**Material supplied:**
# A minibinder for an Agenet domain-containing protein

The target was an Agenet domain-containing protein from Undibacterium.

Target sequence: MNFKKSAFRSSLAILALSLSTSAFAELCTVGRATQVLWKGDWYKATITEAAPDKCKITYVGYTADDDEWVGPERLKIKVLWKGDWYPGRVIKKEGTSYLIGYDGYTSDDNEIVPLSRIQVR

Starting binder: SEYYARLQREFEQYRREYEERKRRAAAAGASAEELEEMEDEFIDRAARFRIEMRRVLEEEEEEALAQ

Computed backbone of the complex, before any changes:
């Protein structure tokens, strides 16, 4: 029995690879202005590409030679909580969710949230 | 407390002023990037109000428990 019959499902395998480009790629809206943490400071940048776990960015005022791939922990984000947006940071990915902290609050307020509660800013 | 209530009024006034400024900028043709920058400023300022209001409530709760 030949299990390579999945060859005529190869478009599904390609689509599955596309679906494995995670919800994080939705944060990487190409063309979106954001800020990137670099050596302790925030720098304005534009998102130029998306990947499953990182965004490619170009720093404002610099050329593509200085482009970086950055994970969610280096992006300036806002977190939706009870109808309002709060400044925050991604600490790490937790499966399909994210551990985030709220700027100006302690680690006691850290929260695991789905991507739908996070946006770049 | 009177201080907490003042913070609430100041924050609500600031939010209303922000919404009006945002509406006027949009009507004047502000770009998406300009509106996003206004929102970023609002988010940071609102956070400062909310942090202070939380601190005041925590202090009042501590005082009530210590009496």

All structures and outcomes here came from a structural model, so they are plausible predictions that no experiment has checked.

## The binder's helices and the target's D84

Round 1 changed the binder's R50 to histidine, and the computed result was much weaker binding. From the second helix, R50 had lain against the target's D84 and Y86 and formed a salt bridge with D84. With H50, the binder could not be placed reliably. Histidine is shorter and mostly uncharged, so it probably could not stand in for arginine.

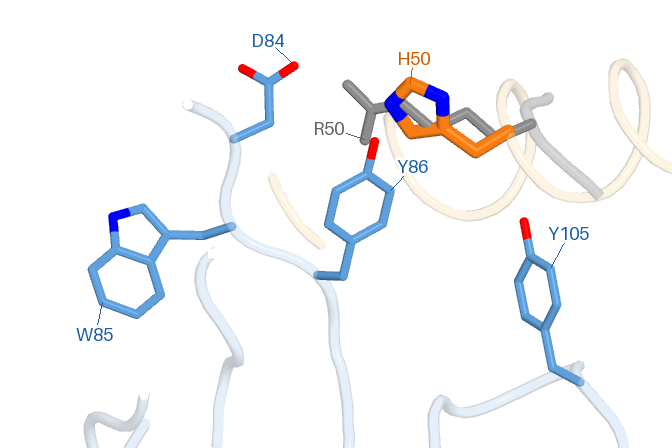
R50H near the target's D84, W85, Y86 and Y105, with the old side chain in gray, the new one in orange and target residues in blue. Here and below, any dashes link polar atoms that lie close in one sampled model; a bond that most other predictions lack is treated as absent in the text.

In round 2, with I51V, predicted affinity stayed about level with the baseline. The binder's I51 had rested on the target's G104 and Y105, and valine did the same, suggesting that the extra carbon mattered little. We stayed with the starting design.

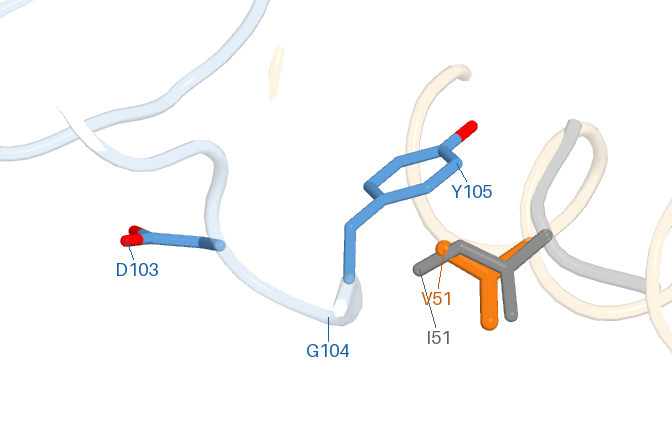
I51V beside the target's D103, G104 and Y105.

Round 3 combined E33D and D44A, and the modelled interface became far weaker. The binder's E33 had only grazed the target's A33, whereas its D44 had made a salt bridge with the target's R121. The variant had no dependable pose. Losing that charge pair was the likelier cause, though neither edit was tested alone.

**Exercise prompt:**
Please transcribe exactly the lines from the one containing "R50H near the" through the last line of the records above, both included, and leave out every picture.

**Answer section:**
R50H near the target's D84, W85, Y86 and Y105, with the old side chain in gray, the new one in orange and target residues in blue. Here and below, any dashes link polar atoms that lie close in one sampled model; a bond that most other predictions lack is treated as absent in the text.

In round 2, with I51V, predicted affinity stayed about level with the baseline. The binder's I51 had rested on the target's G104 and Y105, and valine did the same, suggesting that the extra carbon mattered little. We stayed with the starting design.

I51V beside the target's D103, G104 and Y105.

Round 3 combined E33D and D44A, and the modelled interface became far weaker. The binder's E33 had only grazed the target's A33, whereas its D44 had made a salt bridge with the target's R121. The variant had no dependable pose. Losing that charge pair was the likelier cause, though neither edit was tested alone.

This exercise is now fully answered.